Возможно, этот жест берет начало на одной и той же исторической территории, в травме Второй мировой войны, которую они пережили в слишком юном возрасте, чтобы принять в ней участие. Их сопротивление варварству оказалось отсроченным, и можно даже выдвинуть гипотезу, что их бунт мог быть отложенным следствием того потрясения, которым для Запада и его ценностей стал нацизм. Создавать новые концепты – абсолютный императив: травма нацистского варварства обязывает взяться за задачи мышления с нуля. Мышление требует быть достойным события, пережитого слишком рано, чтобы принять в нем активное участие. Этот императив обнаруживается в сердцевине того подхода к истории кино, который Делёз перенимает у Андре Базена[2240].

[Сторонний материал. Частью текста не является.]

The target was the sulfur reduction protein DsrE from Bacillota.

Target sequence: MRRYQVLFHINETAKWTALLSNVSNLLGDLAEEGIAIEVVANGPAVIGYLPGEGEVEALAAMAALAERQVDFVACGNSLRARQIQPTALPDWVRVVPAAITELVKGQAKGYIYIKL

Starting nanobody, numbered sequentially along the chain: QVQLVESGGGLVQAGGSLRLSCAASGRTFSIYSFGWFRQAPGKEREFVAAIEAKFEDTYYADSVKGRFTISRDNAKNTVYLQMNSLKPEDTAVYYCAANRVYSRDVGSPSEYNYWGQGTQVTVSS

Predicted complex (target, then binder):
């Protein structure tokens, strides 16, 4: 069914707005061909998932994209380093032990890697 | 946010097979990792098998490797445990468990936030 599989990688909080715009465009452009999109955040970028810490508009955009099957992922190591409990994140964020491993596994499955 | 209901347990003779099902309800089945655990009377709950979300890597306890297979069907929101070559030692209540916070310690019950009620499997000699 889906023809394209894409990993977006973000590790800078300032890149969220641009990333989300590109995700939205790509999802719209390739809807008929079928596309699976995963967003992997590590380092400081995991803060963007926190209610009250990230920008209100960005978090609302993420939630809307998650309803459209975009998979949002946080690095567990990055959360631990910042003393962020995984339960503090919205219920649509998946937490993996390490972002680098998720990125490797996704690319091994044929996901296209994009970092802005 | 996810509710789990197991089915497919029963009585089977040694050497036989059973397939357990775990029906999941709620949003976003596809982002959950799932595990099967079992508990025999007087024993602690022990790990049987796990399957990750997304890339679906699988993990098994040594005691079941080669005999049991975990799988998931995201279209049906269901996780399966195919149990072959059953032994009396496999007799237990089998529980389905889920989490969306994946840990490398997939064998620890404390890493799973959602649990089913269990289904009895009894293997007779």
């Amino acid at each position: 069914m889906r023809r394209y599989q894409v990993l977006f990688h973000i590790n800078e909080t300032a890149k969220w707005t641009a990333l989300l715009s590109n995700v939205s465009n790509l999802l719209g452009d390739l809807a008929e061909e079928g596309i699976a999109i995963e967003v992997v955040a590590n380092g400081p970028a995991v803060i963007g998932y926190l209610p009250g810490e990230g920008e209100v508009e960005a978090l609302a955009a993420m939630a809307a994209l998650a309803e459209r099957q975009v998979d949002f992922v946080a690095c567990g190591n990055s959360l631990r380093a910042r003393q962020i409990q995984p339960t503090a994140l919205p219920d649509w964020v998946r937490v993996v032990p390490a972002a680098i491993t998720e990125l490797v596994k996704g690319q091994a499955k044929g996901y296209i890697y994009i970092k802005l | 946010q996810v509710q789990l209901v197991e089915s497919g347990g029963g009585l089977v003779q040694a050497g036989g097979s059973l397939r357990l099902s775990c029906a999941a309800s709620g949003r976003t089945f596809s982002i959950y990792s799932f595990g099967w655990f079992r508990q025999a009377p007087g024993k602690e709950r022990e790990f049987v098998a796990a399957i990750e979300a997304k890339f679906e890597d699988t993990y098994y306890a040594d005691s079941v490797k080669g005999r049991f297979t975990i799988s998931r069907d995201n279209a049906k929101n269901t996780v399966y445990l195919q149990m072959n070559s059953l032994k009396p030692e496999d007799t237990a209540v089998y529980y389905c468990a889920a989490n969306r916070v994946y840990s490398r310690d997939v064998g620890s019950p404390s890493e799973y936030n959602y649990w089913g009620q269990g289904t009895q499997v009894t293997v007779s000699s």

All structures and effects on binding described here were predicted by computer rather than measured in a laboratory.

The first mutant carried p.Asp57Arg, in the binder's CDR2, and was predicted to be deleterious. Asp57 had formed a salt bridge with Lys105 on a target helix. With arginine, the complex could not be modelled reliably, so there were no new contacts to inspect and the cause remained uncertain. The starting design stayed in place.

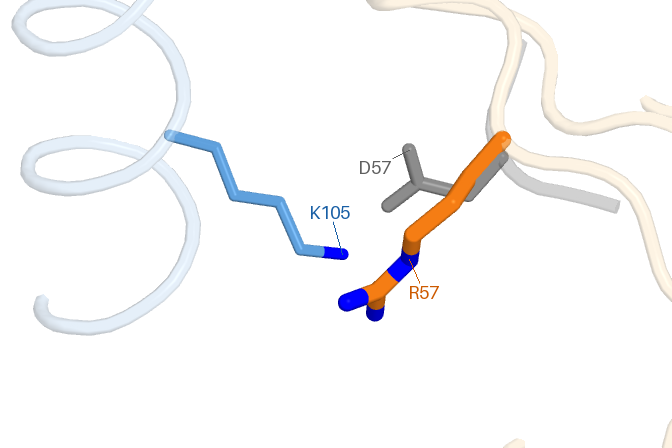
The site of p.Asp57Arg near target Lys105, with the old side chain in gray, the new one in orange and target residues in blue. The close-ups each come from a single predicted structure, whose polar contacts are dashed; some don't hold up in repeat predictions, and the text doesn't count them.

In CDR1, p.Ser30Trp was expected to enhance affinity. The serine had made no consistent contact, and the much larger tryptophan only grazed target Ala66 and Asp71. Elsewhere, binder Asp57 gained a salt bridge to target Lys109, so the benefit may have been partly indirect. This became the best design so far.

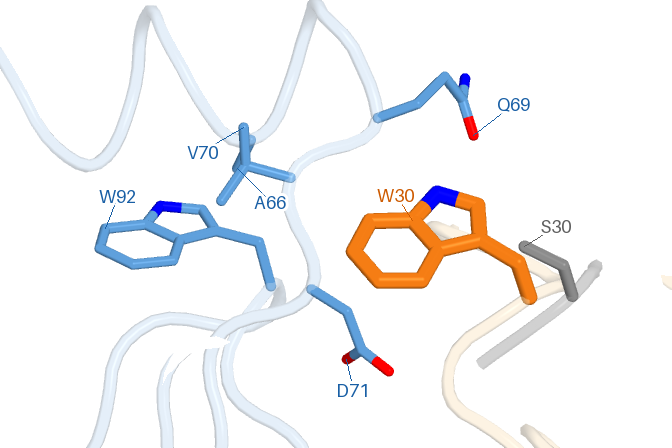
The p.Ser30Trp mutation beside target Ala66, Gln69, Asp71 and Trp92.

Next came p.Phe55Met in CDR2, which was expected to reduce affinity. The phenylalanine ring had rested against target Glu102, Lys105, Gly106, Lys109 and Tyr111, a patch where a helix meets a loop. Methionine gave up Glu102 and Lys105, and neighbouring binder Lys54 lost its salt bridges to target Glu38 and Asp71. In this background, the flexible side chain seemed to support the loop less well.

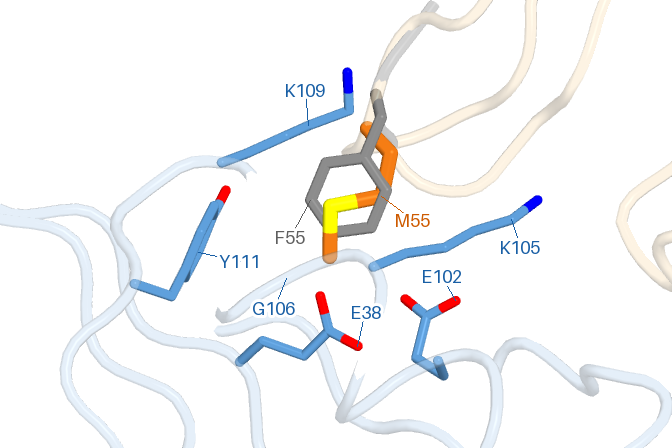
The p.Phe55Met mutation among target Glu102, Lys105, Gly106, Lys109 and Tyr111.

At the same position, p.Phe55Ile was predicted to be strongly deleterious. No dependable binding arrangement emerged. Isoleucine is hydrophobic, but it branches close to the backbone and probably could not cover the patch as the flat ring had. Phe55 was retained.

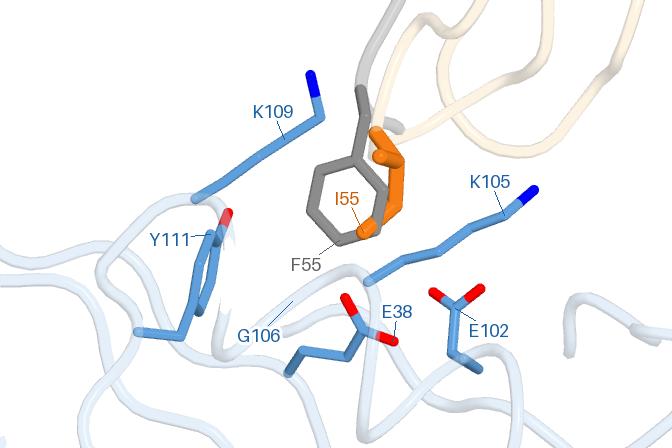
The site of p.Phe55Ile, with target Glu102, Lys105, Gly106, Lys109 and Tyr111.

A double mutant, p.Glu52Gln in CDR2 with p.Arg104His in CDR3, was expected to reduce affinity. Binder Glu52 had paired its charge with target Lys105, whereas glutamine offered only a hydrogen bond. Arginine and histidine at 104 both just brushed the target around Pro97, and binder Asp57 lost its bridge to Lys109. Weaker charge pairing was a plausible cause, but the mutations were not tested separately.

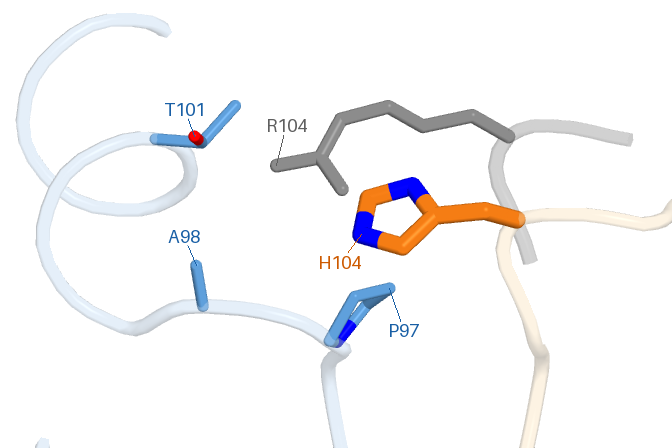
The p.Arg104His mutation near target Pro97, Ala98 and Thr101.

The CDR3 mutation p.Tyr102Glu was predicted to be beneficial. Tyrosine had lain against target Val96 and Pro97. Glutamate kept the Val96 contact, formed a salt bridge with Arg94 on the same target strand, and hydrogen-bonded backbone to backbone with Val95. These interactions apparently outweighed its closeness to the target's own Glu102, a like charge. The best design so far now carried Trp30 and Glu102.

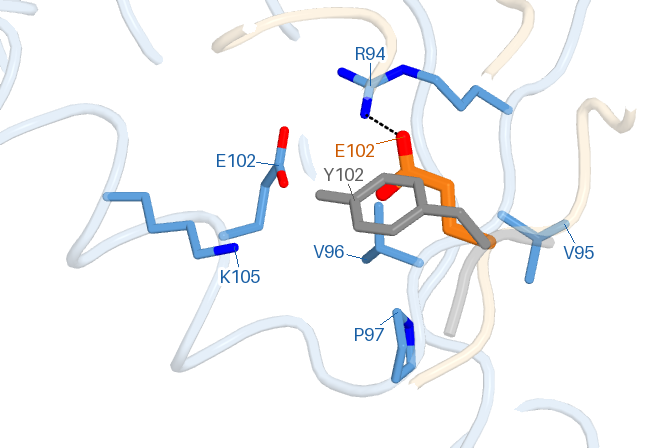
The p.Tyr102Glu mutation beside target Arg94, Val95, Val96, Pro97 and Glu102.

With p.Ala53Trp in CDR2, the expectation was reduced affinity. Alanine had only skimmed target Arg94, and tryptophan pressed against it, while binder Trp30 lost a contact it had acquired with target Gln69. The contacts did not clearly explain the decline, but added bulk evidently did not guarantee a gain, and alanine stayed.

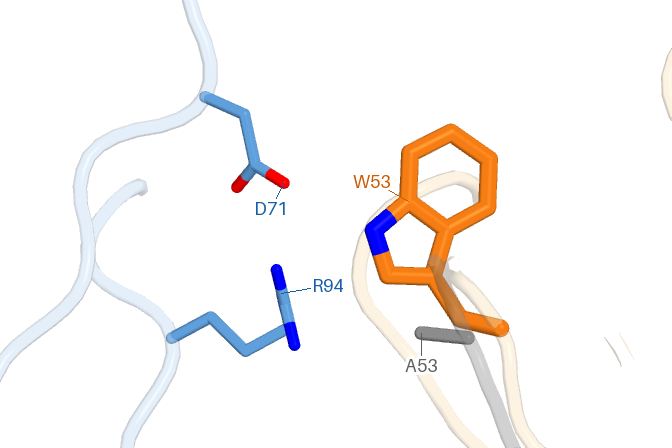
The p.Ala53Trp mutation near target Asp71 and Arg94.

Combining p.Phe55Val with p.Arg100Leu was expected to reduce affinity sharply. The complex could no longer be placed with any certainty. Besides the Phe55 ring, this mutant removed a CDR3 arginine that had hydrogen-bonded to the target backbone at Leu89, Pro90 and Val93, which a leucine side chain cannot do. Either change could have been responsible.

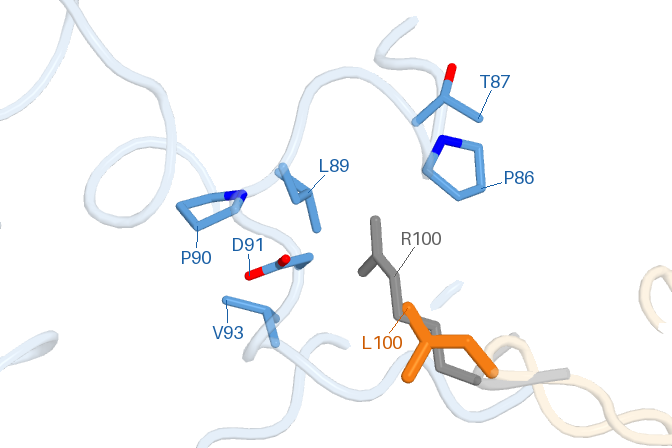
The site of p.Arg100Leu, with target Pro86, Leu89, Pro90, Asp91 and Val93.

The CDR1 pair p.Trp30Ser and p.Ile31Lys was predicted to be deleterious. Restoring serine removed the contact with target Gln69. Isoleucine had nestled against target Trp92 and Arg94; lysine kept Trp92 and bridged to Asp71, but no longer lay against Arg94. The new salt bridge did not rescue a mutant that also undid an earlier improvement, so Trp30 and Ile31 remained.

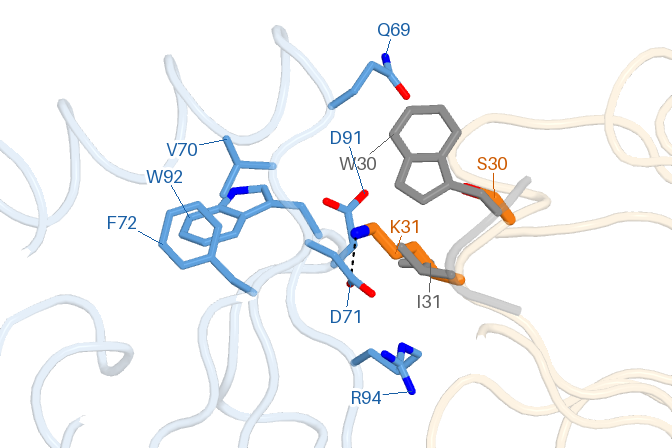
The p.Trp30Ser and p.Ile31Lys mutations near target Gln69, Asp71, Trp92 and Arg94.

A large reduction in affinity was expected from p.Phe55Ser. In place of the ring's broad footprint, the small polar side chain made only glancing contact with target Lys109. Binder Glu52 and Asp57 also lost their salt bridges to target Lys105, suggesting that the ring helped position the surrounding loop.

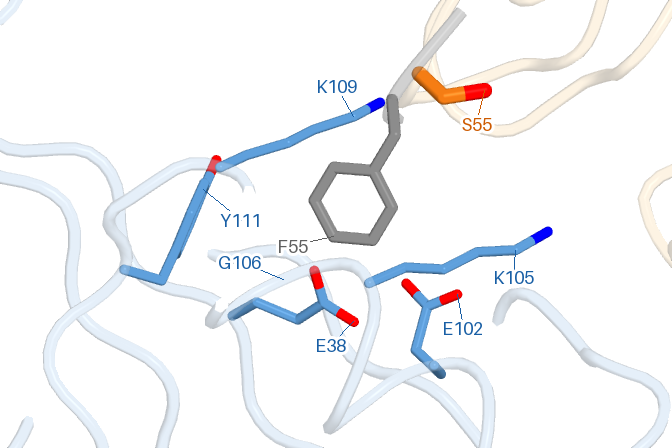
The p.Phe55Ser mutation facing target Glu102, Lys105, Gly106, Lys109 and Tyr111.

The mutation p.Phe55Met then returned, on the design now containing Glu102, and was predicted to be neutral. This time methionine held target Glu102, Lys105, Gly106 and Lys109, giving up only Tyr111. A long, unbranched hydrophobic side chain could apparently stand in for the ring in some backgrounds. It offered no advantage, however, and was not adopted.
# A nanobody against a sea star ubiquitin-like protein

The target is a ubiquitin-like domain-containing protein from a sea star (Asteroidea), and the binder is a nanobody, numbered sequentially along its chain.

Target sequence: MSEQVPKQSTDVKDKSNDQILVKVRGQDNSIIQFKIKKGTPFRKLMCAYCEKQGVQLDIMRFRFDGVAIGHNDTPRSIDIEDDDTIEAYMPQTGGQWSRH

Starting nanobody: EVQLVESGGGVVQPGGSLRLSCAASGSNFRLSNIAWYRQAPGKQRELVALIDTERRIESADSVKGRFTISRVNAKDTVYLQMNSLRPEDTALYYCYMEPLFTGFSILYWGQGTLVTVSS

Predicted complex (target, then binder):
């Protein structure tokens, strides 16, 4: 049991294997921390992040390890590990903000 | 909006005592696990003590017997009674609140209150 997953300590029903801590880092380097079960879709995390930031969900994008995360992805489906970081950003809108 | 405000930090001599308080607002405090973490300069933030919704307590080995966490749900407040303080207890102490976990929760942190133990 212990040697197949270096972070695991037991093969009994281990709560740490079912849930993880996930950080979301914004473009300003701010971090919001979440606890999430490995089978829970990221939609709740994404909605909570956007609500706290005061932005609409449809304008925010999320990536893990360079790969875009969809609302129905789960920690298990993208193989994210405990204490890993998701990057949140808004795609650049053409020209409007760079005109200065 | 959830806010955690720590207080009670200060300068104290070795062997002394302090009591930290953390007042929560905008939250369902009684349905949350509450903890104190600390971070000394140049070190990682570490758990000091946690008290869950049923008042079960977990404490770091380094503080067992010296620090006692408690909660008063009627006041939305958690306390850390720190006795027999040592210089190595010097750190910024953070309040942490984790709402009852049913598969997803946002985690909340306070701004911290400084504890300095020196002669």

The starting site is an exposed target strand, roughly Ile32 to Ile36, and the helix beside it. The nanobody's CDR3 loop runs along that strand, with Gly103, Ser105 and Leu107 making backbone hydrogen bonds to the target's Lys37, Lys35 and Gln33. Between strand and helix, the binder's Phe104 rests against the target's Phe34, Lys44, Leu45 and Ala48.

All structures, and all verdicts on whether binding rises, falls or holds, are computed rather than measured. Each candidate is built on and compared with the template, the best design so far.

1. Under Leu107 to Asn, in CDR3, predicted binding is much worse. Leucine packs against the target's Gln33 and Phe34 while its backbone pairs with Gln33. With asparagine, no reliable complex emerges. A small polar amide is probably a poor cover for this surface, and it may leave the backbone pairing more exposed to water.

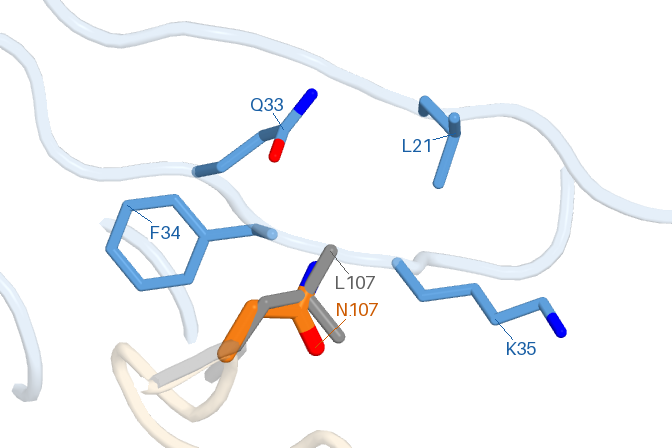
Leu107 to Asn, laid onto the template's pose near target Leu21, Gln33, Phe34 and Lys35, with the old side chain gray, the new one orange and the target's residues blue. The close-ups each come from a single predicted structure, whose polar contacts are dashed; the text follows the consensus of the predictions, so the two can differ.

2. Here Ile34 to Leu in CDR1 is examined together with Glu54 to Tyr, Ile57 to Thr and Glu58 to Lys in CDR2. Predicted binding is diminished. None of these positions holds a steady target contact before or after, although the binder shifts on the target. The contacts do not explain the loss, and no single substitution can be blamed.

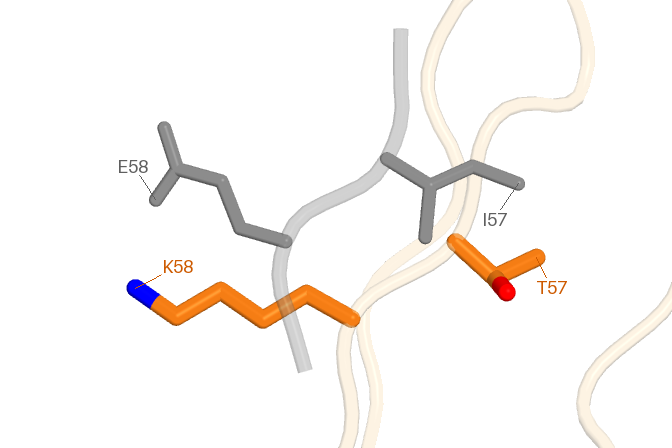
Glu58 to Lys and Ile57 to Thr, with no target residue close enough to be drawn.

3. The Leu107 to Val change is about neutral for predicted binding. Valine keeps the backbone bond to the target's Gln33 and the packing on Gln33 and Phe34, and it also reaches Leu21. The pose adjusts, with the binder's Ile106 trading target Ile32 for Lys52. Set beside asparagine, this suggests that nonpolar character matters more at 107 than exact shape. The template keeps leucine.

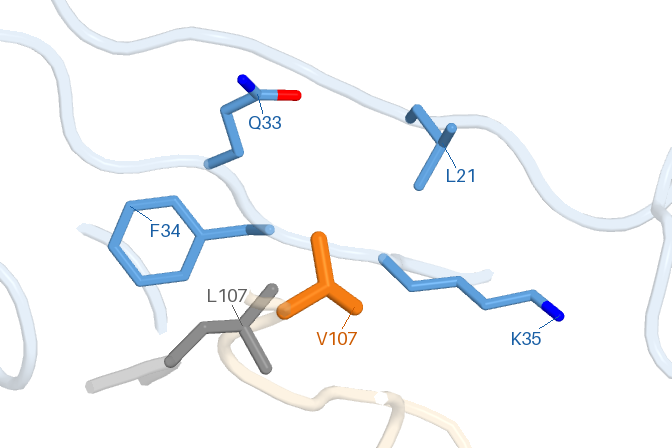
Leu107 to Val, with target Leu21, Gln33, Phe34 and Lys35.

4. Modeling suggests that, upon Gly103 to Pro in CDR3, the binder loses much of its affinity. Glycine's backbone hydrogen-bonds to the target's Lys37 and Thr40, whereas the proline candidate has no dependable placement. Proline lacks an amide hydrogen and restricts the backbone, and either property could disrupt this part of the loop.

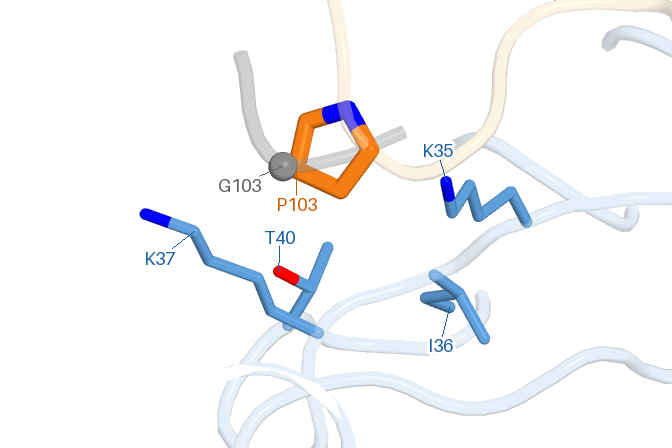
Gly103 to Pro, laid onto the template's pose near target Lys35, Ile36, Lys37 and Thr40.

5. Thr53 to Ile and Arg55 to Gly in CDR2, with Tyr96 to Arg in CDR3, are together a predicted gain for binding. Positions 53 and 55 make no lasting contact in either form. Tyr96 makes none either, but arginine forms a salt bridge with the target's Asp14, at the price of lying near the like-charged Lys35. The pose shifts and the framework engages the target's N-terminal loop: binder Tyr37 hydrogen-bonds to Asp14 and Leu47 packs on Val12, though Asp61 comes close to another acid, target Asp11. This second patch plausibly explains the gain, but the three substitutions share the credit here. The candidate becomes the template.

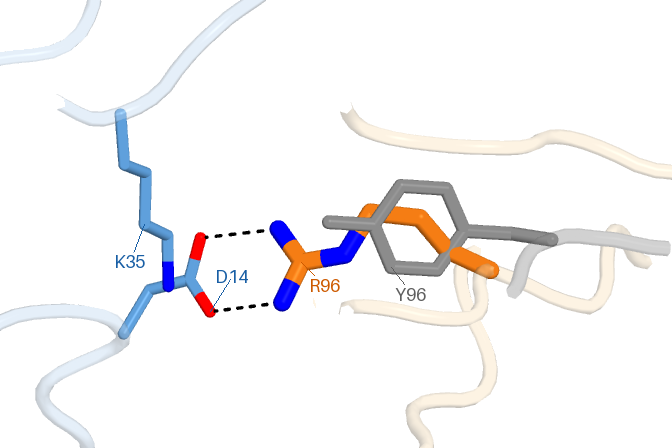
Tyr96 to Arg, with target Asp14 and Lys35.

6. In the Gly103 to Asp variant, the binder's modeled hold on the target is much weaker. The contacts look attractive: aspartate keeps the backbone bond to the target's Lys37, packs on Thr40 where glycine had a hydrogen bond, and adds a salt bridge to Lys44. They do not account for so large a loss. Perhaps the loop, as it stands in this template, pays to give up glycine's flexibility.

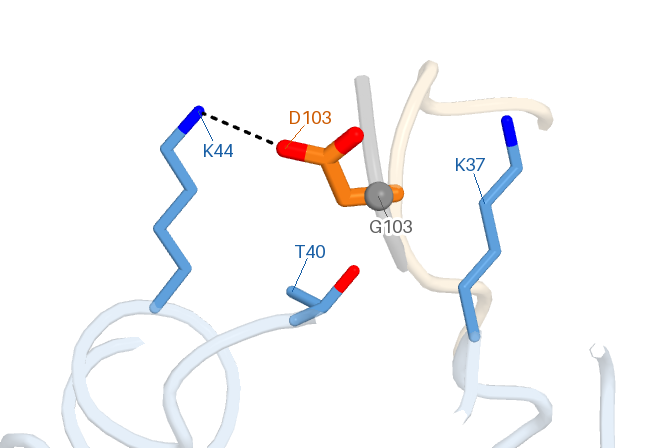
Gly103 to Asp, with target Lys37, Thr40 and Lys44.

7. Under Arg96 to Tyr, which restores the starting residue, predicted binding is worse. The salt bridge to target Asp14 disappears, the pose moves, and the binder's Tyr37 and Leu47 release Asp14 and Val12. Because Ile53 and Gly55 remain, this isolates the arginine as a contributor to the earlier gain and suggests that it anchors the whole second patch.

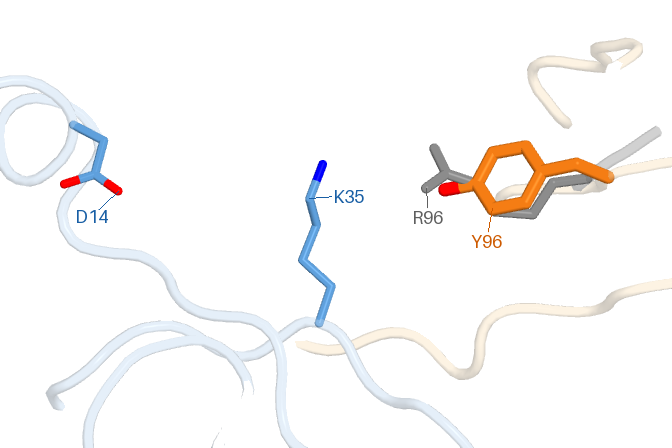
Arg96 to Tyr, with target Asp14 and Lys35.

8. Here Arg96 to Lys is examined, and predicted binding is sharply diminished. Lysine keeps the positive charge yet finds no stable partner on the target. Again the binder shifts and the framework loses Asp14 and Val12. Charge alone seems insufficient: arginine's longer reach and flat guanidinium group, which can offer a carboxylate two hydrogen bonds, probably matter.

Из пережитой исторической трагедии философия не должна выйти безоружной. Напротив, она должна утвердить свою функцию: «Это, разумеется, не к тому, что после Освенцима мы не можем больше мыслить и что мы все в ответе за нацизм» [2241]. Но остается чувство, которое нашло ярчайшее выражение у Примо Леви: «стыд за само бытие человеком». Не каждый в ответе за нацизм, но каждого он запятнал: «Произошла катастрофа: общество братьев или же друзей подверглось такому испытанию, после которого они не могут более смотреть в глаза друг другу и даже каждый сам себе, не ощущая „утомления“ и, быть может, опаски»[2242]. После Освенцима у нас уже не может быть простодушия греков. Здесь мы обнаруживаем требование иной метафизики, которая установила бы отношение с хаосом ради порождения животворящих, а не смертоносных сил: «Это чувство стыда – один из самых мощных мотивов философии. Мы в ответе не за жертвы, но перед жертвами»[2243].